By linking these sources, you can identify:
- Invoices received without a corresponding delivery (booked too early);
- Deliveries without an invoice (obligation not yet recorded);
- Price or quantity differences compared to the original order.
The result says much about the process discipline within an organization. A well-matched process means the accounting records correctly reflect operations. Deviations are not always errors but do require explanation.
Supplier and invoice behavior
Examining how suppliers issue invoices can also reveal valuable signals. Frequent credit notes, invoice dates preceding delivery dates, or duplicate invoice numbers may indicate administrative weaknesses or insufficient approval controls. At the same time, such analyses provide insight into the rhythm of the supplier process; who invoices consistently late, or too early.
Other expense invoices (operating expenses)

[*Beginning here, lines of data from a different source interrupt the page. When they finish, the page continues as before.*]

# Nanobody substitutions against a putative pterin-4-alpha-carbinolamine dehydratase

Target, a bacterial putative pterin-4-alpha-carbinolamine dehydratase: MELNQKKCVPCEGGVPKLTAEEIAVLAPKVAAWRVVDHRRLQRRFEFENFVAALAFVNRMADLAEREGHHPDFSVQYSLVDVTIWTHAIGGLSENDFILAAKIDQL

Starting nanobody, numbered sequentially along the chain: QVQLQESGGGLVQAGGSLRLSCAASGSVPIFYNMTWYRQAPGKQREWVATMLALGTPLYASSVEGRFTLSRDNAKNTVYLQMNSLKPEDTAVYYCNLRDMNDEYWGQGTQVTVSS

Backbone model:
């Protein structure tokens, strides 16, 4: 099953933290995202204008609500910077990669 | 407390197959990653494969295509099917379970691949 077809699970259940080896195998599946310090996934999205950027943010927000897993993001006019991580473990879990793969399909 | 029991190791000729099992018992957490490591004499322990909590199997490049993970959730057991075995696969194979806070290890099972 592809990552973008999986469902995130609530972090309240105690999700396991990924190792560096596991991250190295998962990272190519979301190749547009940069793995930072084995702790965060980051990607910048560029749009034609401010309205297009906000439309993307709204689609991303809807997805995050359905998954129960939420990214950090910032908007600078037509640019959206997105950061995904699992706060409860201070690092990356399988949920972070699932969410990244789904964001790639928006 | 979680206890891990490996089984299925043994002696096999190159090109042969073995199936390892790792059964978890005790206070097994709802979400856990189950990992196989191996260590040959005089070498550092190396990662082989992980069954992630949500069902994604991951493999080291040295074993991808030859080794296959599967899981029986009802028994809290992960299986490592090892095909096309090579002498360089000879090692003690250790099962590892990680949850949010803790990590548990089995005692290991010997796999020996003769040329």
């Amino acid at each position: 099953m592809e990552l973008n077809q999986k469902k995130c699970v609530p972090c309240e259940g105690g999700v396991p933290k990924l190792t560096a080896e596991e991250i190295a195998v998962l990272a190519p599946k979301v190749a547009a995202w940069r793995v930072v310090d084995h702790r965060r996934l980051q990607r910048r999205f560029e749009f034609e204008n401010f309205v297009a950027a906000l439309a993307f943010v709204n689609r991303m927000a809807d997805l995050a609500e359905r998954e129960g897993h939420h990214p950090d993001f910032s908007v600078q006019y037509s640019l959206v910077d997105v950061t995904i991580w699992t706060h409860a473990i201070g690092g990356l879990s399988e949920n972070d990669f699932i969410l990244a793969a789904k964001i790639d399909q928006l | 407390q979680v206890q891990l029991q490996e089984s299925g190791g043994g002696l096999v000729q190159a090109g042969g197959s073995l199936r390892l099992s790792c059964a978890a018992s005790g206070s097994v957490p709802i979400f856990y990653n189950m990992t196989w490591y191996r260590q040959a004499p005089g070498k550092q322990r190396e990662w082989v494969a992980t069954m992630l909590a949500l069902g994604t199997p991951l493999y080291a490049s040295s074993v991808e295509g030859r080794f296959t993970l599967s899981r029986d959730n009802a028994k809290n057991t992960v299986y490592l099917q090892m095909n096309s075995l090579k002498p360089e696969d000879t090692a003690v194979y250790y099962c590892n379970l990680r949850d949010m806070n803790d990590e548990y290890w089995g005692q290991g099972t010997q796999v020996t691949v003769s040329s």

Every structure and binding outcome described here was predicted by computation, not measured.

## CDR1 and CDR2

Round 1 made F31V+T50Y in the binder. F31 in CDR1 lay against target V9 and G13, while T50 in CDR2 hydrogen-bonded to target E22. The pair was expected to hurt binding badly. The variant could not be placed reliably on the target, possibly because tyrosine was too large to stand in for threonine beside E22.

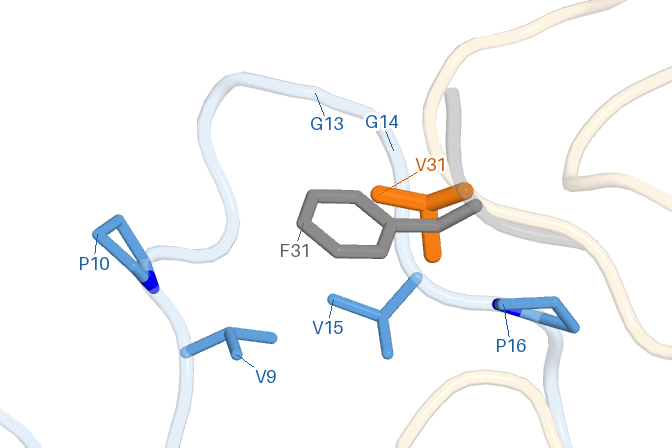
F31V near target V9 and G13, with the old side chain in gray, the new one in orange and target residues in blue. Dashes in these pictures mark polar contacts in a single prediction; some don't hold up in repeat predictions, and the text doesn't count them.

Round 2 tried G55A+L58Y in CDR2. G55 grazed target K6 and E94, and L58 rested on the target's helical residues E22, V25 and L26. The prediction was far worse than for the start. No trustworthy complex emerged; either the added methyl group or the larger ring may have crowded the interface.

Not all payables relate to goods or involve a receipt or purchase order. Think of rent, insurance, maintenance, or consulting fees. Here the focus is more on patterns over time and consistency.
For some services and expenses, such as rent or insurance, you expect a certain rhythm (e.g. monthly or quarterly billing). Data analysis can highlight recurring invoices, sudden increases compared with prior periods, or costs that fall outside the expected pattern.
For this type of expense, data analysis helps visualize consistency and predictability, allowing deviations to stand out naturally.
What can be learned from these analyses?
The aim of these analyses is not to prove errors directly but to understand the reliability of the process. For example:
- When deliveries and invoices align, this points to a stable and reliable process.
- Many deliveries without invoices may indicate delayed processing.
- Invoices without orders or receipts may have been booked outside formal procedures.
- Large differences in invoice dates or quantities may point to errors or to specific operational circumstances (rush orders, seasonal peaks).
The analyses make it visible where the process deviates so that follow-up procedures can focus where they are most needed.
Conclusion
The accounts payable balance is more than just a number on the balance sheet: it reflects the entire purchasing process. Understanding how that process works helps you use data to provide context and confidence.
By linking purchase orders, receipts, and invoices, you gain a clear view of how reliable the accounting records are and where potential issues may still lie.